The social factors driving the cessation of technology include the melting of social demand and the effective rejection of technological practices. Just as the spread of innovation depends on the social and cultural context, social changes can prevent the transfer of knowledge between generations of technological knowledge and the preservation of technological culture. This is especially true of technologies that are closely linked to certain social and political institutions. Technology produced by attached professionals, controlled or supported by such organizations, may be lost when these institutions collapse or are rejected when the existing social order is destroyed. Indeed, among the archeological examples of technological losses, there is often a strong connection to that social and political turmoil.

It is important to emphasize that resource constraints, human characteristics, and changing social needs are not independent of each other. Indeed, they can grow closer to one another. Lack of social demand can reduce the number of employees, exacerbate human problems through the transfer of technology, and create supply problems.

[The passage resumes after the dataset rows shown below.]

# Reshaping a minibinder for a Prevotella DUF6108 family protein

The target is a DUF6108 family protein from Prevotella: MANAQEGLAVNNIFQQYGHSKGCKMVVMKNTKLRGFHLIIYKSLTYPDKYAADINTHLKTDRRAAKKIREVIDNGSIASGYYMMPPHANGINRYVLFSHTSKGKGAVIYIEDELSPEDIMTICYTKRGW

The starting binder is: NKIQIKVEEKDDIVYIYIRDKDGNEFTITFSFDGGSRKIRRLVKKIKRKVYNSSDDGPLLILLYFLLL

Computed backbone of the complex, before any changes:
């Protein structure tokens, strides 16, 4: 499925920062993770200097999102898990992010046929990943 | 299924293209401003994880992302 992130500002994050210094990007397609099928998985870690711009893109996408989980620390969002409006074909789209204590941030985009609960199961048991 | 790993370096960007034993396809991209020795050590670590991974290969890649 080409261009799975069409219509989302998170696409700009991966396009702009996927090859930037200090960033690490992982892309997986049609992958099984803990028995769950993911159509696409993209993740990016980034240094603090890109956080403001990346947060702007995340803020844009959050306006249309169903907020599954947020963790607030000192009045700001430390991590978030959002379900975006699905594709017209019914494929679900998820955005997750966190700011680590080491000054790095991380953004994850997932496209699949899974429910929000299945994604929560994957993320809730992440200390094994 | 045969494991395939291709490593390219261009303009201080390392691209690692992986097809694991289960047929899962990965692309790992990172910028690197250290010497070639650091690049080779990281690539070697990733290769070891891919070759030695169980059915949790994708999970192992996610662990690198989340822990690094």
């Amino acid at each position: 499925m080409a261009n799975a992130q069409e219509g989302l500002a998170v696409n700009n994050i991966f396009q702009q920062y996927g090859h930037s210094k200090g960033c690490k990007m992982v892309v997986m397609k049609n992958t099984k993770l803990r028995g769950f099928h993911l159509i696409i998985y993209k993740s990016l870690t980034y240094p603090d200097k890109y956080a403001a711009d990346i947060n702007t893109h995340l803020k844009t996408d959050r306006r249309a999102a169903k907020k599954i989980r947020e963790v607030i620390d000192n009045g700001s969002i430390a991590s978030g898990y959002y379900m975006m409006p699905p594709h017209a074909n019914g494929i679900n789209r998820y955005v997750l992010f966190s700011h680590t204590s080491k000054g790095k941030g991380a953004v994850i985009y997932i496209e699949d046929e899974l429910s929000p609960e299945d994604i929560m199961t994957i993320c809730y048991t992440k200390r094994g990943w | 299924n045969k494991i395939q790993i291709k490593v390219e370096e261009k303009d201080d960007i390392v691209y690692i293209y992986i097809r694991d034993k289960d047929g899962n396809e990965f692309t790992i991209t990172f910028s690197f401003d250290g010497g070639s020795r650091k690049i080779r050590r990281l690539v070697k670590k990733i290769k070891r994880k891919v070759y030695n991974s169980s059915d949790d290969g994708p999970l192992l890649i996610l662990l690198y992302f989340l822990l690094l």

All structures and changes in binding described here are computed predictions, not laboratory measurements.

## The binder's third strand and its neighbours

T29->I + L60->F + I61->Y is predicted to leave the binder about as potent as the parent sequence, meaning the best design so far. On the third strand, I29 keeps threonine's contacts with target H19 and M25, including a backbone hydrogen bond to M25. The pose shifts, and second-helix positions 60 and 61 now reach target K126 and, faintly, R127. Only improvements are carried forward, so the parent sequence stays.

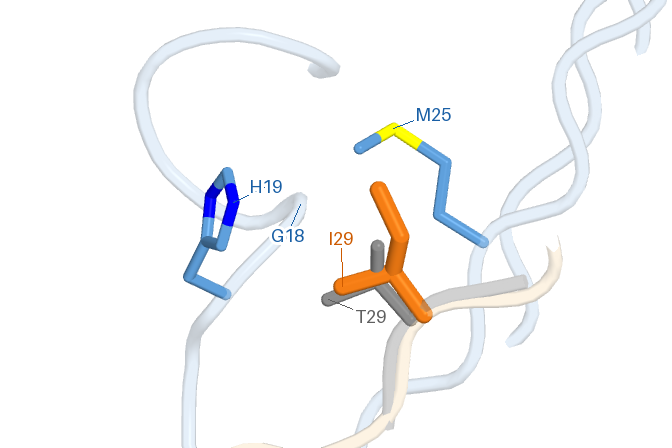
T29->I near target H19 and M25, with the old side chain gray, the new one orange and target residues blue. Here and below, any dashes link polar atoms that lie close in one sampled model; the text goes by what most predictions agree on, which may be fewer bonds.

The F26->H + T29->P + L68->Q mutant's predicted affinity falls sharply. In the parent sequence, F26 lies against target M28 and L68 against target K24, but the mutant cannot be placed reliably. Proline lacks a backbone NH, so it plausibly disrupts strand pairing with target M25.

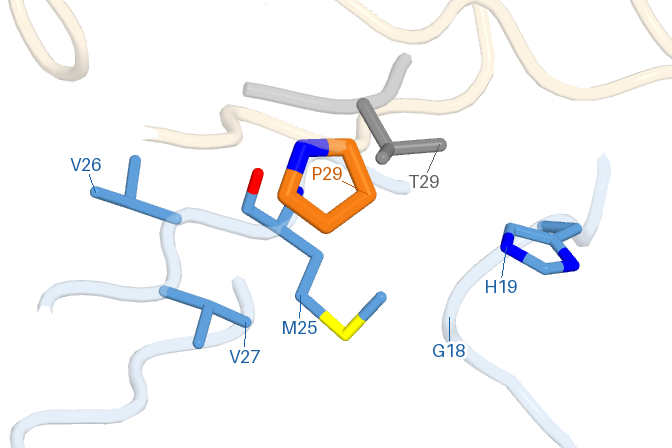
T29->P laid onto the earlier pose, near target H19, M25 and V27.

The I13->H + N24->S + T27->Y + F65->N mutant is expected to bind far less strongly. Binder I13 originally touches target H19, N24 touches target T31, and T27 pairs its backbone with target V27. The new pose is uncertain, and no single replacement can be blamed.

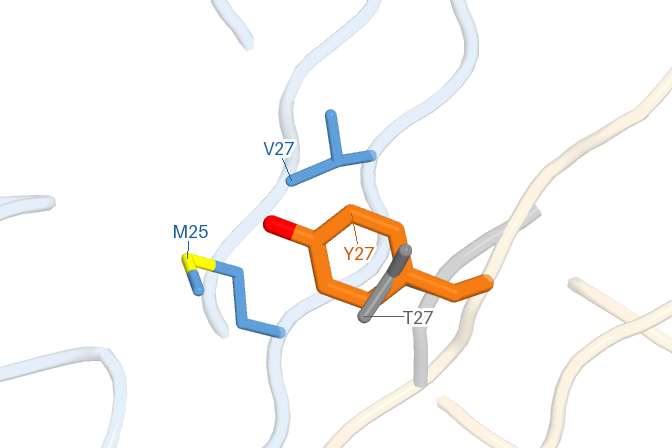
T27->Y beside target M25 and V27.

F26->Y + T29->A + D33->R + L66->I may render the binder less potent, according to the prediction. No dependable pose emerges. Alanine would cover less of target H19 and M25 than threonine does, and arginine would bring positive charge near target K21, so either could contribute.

Likewise, the ongoing deterioration of exchange networks could change the nature of social demand, as other materials and technologies grow in popularity, delaying renewal even if it is replaced by supply channels. Human changes, such as the shift in the ranks of the upper castes, can put new social pressure on the use or restriction of certain technologies, especially if those technologies are strongly integrated with the higher forms of authority building.

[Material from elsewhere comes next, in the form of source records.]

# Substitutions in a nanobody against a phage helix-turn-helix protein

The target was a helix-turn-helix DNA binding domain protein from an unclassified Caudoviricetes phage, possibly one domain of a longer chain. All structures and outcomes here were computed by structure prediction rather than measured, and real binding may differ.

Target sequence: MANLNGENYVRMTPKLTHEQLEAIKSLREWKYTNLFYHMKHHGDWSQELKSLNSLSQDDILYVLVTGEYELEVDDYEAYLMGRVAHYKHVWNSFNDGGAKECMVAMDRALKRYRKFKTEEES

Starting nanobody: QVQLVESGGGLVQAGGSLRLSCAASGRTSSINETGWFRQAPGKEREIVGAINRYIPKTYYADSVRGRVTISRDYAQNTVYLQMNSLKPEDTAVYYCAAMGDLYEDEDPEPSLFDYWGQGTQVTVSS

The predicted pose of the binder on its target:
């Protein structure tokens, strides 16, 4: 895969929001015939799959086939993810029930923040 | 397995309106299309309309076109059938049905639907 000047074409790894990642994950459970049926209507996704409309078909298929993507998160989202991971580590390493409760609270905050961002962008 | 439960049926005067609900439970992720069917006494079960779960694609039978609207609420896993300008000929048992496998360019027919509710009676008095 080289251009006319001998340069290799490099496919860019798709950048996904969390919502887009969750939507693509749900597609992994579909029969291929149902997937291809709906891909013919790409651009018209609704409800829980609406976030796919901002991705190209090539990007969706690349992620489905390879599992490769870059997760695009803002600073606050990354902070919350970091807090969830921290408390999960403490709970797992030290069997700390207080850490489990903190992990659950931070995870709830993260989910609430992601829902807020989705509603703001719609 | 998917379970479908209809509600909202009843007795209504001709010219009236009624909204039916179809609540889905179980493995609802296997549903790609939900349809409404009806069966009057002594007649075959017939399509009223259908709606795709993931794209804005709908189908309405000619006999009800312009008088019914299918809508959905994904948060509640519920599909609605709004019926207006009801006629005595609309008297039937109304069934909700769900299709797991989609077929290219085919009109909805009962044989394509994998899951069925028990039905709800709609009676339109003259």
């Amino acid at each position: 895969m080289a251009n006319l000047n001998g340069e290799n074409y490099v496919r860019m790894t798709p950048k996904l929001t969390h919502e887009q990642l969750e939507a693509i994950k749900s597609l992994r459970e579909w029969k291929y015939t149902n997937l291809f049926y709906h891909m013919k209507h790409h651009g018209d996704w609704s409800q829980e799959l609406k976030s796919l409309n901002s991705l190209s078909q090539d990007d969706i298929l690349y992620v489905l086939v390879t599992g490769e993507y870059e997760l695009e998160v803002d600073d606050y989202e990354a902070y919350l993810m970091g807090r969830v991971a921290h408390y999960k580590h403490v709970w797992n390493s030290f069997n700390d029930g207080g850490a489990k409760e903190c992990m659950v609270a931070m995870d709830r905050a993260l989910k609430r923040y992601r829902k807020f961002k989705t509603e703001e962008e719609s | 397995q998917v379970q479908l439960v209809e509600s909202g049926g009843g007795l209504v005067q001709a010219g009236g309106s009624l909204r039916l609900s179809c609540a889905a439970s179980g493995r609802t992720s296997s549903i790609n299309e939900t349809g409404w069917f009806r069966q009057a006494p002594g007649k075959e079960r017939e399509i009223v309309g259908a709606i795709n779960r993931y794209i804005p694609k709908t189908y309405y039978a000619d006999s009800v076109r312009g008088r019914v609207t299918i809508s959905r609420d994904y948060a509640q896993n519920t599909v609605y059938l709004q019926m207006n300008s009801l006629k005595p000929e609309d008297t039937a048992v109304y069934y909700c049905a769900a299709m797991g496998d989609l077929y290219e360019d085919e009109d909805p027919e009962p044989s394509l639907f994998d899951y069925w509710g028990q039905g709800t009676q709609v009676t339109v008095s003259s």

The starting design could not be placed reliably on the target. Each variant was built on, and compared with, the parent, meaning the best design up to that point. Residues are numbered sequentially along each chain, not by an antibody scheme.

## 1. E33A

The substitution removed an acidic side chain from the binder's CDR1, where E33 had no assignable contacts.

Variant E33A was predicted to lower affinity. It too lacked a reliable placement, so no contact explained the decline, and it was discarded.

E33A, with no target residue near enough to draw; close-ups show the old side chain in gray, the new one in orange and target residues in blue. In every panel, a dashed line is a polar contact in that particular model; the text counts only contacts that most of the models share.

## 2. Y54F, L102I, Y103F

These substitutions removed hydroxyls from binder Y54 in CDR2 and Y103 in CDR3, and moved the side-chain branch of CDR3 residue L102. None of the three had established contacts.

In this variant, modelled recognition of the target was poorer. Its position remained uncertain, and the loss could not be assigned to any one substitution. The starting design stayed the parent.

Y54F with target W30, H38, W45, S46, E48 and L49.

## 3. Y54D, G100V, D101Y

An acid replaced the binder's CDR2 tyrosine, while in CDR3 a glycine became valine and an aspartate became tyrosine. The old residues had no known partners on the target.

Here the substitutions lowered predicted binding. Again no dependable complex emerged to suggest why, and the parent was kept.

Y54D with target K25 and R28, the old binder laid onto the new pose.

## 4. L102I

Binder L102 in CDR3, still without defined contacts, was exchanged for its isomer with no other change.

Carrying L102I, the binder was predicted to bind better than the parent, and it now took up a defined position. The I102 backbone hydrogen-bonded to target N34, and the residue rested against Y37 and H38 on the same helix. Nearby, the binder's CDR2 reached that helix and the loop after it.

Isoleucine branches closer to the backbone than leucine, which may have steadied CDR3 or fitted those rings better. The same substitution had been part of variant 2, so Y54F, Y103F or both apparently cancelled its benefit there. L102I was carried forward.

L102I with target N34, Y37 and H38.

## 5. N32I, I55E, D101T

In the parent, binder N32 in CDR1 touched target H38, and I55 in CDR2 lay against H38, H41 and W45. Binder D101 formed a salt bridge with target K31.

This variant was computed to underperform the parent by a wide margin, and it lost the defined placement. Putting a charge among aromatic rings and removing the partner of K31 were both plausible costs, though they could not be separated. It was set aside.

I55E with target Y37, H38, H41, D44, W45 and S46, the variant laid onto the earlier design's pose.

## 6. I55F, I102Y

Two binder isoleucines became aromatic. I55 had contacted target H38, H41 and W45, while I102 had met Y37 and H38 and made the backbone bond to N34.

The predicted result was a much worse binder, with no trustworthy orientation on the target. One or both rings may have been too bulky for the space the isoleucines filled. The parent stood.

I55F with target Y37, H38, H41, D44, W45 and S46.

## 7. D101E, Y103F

These various factors affect the archeological record in a practical way through extensive data analysis of spatial and chronological order, resulting in the testing of various types of technological suspensions. In the case of the Caucasus, if supplies were the most important factor in the loss of technology, one would expect to find that the availability of gold deposits differs significantly between regions that have made and have not experienced a decline in gold performance, and that gold consumption declines significantly in remote areas. Demographic changes can be seen in the number of habitats, or evidence (genetic and / or archaeological) of large influx of new groups of people. Indirect loss proxies driven by human pressure include a corresponding decline in metallurgical scales and technologies among other industries, or evidence of population decline, such as a decrease in the number of settlements.

Results

The combined database contains 4555 gold objects from 89 sites, between 4000 and 500 BC (Supplementary Datasets S1 and S2; Supplementary Table S1). Items range from simple paper beads to complex compositions including multi-filigree technology, granulation, repoussé, lost-wax casting, and carnelian inserts, glass and more. Most of the stolen items have some detail details, especially in cemeteries.